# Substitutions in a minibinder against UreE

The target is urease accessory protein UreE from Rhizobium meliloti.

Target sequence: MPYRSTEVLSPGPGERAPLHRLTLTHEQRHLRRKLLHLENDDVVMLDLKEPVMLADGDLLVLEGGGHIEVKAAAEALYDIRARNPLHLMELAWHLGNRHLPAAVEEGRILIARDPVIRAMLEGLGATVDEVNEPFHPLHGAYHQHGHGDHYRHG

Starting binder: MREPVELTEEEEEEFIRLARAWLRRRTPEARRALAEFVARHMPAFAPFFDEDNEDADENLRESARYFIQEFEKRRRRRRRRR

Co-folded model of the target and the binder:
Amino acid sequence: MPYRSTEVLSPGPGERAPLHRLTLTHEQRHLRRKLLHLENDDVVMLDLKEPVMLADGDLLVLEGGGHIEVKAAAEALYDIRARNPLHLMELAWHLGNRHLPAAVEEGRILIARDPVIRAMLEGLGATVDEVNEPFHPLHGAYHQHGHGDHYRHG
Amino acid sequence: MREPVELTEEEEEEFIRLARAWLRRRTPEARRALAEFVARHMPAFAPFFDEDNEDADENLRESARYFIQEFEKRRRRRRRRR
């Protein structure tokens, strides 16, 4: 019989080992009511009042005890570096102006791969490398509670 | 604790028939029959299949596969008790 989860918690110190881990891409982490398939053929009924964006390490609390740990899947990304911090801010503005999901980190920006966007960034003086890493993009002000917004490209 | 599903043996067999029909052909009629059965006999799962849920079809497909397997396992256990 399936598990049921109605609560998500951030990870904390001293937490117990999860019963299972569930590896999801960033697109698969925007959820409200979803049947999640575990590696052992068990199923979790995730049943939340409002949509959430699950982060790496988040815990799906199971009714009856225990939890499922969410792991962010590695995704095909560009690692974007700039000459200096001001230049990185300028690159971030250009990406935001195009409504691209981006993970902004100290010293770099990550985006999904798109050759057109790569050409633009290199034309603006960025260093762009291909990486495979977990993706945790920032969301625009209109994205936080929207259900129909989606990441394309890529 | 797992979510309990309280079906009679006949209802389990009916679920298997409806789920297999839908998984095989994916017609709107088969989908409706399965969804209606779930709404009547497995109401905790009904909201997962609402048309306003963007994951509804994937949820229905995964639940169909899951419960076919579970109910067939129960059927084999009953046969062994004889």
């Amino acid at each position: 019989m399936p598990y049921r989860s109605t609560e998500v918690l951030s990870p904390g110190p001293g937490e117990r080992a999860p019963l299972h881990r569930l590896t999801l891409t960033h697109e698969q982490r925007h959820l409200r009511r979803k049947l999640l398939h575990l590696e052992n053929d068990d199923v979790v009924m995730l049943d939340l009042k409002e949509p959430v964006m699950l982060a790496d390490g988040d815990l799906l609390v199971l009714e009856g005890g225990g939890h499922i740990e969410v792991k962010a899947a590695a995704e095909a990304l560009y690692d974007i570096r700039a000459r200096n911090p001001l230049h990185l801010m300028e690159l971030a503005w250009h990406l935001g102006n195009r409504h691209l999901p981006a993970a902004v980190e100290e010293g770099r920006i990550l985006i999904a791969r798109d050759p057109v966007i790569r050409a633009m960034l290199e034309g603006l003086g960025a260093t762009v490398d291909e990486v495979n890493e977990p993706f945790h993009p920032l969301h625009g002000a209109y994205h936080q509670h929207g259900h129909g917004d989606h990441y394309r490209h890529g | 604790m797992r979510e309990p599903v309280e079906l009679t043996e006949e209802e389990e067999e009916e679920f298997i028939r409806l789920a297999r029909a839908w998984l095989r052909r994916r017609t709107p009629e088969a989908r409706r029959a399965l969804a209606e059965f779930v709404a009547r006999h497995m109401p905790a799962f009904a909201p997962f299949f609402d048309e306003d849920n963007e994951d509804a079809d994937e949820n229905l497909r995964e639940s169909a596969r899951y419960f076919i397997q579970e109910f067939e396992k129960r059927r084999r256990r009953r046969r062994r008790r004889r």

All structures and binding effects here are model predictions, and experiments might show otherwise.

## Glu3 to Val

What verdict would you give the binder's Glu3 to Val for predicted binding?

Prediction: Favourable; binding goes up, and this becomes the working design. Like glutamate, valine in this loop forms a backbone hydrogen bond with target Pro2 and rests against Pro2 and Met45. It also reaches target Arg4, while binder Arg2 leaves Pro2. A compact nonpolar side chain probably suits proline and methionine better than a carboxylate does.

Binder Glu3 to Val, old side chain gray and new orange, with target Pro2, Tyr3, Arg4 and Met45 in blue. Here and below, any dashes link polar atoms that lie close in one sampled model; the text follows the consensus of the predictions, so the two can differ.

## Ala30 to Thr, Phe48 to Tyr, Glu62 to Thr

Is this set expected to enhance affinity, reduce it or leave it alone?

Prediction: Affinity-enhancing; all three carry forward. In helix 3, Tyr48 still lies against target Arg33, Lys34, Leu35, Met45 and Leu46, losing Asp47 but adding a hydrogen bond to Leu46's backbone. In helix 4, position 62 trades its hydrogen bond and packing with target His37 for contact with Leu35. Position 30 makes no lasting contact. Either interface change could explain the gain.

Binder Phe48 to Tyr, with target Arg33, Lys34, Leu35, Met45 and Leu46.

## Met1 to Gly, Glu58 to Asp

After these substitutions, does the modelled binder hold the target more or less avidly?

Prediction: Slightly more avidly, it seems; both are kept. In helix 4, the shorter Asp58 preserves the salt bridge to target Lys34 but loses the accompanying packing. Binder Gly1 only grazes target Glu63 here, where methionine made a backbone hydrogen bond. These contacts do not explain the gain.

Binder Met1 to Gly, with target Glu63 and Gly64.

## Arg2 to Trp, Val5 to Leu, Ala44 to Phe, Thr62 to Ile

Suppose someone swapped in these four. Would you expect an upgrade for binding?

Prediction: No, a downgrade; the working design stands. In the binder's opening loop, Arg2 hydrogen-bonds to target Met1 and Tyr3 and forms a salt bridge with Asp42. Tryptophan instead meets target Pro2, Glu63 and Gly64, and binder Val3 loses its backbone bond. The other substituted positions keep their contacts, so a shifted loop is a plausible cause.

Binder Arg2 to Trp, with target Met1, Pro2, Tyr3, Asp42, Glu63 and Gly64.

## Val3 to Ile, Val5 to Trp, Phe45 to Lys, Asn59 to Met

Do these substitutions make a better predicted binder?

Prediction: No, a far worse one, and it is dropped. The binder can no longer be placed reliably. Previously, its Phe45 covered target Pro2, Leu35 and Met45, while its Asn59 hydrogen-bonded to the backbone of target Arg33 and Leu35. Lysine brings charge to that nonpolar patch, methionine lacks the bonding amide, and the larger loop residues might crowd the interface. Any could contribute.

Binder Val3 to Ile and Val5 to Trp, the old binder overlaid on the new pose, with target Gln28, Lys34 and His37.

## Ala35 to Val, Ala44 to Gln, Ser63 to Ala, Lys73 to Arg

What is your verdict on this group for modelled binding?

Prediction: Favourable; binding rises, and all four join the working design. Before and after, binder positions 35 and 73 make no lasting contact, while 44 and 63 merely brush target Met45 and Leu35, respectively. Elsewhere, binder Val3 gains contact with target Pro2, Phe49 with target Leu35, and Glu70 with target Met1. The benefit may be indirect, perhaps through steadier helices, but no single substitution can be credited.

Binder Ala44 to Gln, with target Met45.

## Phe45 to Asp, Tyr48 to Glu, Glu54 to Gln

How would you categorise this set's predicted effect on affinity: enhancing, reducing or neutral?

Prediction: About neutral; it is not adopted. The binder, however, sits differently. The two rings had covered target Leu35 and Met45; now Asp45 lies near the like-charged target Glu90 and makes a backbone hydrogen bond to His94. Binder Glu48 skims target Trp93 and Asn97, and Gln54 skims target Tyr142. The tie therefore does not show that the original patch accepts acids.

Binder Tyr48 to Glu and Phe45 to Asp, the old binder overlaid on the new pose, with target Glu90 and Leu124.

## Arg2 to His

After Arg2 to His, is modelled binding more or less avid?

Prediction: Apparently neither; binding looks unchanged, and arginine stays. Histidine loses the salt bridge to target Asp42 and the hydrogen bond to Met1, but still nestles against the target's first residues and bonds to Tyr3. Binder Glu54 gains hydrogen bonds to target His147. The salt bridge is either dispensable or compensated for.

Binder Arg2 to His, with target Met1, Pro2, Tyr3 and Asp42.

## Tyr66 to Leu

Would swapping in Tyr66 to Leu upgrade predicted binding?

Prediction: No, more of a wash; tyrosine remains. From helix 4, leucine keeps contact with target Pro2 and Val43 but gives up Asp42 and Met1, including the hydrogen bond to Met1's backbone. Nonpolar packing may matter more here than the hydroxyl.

------------------------

[Problem]: Answer with one number only: how many lines in the data contain the word "explain"?

[Answer space]: 2